## Task requirements
Your task is to give the number of lines below that contain "overlaid". Give no other text.

◇ ◇ ◇ ◇ ◇

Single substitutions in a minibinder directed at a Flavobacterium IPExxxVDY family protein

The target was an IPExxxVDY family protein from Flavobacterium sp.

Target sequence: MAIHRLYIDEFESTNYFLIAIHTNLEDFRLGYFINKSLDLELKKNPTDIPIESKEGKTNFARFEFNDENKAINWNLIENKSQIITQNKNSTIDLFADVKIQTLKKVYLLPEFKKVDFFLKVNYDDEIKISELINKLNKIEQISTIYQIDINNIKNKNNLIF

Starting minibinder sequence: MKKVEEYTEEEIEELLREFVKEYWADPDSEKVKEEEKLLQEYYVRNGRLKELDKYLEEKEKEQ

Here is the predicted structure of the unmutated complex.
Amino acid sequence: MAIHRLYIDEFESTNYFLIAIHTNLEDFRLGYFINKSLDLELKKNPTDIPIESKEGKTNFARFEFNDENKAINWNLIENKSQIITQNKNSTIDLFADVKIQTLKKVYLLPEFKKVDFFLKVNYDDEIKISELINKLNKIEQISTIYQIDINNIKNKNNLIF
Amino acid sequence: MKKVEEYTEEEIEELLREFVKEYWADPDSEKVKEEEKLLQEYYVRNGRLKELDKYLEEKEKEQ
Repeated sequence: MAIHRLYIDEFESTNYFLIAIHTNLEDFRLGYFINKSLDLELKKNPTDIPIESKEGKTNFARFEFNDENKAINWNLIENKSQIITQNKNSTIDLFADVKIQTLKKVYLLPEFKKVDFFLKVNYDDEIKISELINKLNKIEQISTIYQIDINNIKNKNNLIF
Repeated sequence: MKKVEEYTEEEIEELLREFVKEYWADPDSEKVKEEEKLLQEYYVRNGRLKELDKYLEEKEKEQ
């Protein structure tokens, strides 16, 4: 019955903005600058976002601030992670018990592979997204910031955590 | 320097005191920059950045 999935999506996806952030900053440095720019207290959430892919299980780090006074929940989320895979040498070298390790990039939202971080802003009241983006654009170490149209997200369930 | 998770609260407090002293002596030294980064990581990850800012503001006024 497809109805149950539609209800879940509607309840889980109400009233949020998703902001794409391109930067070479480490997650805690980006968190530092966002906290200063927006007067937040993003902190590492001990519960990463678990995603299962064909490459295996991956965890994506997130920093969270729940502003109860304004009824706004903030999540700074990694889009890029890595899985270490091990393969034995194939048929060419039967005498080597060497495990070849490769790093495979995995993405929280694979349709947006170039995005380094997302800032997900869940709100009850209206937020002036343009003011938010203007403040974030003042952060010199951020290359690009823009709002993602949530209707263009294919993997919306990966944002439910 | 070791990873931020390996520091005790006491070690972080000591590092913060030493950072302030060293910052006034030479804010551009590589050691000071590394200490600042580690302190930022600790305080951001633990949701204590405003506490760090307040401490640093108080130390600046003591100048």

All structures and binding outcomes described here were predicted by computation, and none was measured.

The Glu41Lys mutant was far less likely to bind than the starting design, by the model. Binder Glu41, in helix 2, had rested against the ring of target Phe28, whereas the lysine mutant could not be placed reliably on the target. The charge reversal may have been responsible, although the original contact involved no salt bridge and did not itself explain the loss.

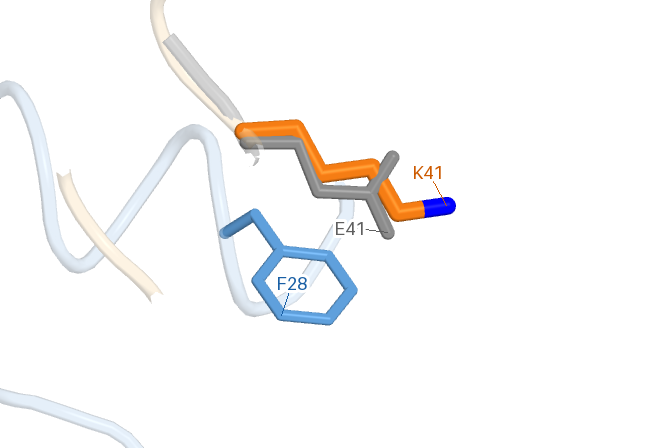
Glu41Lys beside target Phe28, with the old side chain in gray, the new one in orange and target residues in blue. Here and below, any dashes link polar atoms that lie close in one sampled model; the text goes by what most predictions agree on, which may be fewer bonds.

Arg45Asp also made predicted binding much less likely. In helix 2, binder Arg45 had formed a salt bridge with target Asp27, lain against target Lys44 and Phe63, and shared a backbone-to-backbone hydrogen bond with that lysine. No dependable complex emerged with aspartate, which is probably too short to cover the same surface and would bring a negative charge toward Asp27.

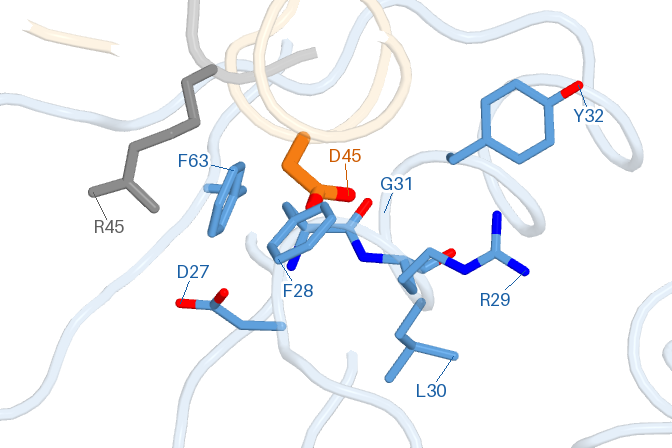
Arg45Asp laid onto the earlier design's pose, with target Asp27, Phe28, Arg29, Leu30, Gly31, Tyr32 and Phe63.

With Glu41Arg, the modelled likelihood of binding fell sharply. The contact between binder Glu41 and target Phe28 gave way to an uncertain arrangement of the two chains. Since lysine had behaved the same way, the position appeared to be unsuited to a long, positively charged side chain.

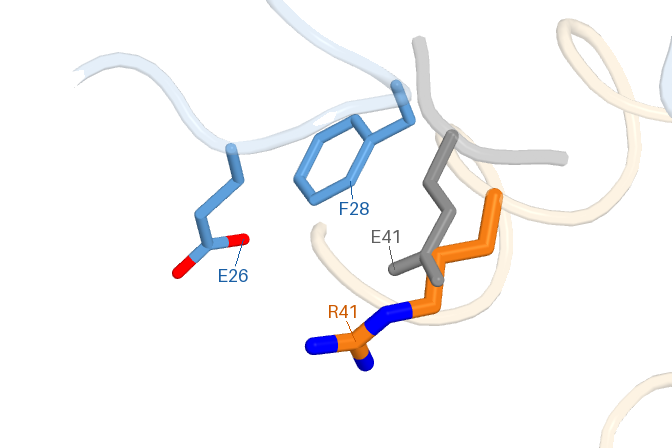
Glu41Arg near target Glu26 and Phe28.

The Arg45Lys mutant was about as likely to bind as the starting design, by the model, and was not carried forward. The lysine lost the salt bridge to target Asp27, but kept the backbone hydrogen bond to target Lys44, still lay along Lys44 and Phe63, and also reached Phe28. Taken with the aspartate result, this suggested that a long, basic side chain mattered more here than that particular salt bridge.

◇ ◇ ◇ ◇ ◇

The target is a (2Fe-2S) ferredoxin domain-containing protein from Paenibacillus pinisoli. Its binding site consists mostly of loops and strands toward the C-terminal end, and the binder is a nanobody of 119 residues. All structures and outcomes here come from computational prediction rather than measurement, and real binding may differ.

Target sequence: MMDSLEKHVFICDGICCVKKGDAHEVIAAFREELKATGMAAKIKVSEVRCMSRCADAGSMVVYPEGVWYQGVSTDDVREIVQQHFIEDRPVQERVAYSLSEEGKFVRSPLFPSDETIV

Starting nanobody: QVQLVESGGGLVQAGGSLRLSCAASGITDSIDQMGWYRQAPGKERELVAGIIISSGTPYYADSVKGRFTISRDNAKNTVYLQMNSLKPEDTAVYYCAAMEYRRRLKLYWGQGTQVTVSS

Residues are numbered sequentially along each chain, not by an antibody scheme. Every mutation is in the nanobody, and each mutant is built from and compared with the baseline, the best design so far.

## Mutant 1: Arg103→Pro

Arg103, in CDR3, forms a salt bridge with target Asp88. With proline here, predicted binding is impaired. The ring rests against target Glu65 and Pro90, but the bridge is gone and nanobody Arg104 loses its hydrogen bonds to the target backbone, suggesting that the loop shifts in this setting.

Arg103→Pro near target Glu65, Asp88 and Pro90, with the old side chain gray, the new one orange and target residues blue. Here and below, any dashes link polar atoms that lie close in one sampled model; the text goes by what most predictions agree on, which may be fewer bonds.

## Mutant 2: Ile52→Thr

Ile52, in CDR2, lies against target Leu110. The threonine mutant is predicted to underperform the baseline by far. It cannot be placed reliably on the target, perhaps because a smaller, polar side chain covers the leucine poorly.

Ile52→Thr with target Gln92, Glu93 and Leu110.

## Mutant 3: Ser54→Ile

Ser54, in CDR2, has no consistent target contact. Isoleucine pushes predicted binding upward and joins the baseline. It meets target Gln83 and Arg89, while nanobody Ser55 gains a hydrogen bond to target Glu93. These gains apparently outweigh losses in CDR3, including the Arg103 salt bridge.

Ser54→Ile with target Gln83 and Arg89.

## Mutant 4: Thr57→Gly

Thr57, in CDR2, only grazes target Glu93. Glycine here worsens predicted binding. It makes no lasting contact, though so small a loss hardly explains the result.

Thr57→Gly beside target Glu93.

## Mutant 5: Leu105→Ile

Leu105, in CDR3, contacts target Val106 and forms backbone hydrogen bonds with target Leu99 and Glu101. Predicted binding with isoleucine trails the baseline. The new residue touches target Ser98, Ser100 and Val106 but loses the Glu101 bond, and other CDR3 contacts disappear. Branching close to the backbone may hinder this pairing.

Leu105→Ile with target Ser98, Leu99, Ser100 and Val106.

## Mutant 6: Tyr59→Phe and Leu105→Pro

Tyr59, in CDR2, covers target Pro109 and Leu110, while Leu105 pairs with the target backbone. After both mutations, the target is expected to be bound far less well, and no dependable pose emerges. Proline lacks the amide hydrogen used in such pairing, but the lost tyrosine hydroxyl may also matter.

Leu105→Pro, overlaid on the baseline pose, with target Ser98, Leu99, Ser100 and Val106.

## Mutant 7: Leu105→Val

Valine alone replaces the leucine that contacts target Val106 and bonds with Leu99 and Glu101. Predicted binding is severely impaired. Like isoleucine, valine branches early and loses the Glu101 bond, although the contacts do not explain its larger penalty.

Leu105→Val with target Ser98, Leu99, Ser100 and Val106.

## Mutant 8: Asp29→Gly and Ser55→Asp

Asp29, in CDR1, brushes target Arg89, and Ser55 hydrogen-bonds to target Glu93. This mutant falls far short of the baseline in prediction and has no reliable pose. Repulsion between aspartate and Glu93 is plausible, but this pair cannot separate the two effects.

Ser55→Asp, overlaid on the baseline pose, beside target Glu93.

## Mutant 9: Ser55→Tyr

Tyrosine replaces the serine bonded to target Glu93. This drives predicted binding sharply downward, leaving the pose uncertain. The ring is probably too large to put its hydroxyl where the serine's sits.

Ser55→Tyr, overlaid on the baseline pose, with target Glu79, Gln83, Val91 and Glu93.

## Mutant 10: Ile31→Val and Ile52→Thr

◇ ◇ ◇ ◇ ◇

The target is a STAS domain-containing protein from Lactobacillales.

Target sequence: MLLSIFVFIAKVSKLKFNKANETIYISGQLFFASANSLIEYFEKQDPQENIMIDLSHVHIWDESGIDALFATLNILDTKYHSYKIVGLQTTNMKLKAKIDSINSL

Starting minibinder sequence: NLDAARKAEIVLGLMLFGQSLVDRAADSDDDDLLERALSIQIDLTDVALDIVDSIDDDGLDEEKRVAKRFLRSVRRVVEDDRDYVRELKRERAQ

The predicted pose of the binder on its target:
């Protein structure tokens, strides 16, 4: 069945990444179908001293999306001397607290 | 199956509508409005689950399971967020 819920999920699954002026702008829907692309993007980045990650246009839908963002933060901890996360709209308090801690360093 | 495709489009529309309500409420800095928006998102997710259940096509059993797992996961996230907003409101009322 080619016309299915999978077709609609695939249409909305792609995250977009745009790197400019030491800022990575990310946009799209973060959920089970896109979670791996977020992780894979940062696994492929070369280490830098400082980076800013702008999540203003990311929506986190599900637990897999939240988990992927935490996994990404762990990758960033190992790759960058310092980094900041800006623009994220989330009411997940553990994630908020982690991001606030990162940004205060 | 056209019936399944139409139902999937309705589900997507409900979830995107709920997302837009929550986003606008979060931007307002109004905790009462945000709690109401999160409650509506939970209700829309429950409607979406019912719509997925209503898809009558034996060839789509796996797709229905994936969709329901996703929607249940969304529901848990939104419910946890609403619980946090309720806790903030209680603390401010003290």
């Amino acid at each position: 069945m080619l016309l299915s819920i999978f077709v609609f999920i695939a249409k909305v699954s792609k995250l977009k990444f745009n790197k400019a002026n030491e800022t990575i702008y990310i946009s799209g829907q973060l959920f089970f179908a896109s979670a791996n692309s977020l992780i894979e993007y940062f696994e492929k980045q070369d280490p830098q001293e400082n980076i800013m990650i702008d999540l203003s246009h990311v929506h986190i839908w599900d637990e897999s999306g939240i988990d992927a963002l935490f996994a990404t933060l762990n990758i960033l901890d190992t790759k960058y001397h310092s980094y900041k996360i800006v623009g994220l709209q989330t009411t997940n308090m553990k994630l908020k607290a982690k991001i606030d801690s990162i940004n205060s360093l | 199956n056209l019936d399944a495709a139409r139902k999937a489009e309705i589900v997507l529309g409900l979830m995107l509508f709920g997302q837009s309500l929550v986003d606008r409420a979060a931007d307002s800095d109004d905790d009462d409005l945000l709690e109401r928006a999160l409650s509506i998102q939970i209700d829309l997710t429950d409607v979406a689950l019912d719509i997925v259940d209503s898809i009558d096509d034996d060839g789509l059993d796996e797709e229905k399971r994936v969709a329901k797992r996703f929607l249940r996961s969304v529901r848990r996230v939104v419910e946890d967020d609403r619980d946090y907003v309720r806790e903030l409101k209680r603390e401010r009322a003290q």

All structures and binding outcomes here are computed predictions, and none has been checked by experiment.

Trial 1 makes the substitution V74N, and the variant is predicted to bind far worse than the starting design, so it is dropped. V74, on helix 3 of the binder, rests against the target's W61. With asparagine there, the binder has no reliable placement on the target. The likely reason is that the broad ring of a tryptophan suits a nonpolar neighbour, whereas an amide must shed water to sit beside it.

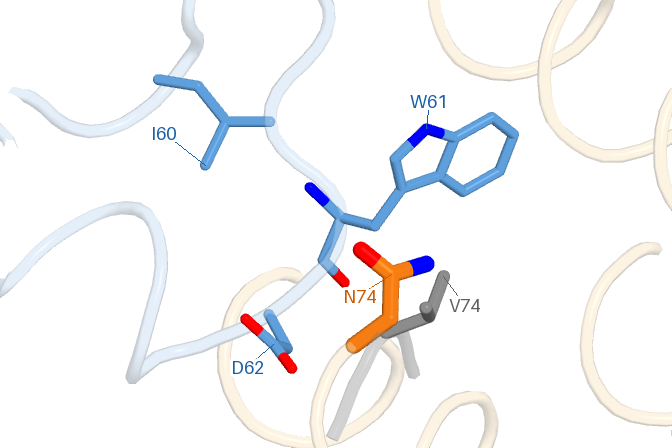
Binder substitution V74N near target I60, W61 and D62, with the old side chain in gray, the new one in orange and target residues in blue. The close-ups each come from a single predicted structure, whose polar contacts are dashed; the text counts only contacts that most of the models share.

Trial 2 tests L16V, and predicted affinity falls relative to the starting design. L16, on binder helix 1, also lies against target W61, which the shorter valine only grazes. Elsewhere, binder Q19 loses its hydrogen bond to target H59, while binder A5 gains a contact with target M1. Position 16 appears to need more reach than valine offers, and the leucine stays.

◇ ◇ ◇ ◇ ◇

## Result of this exercise
3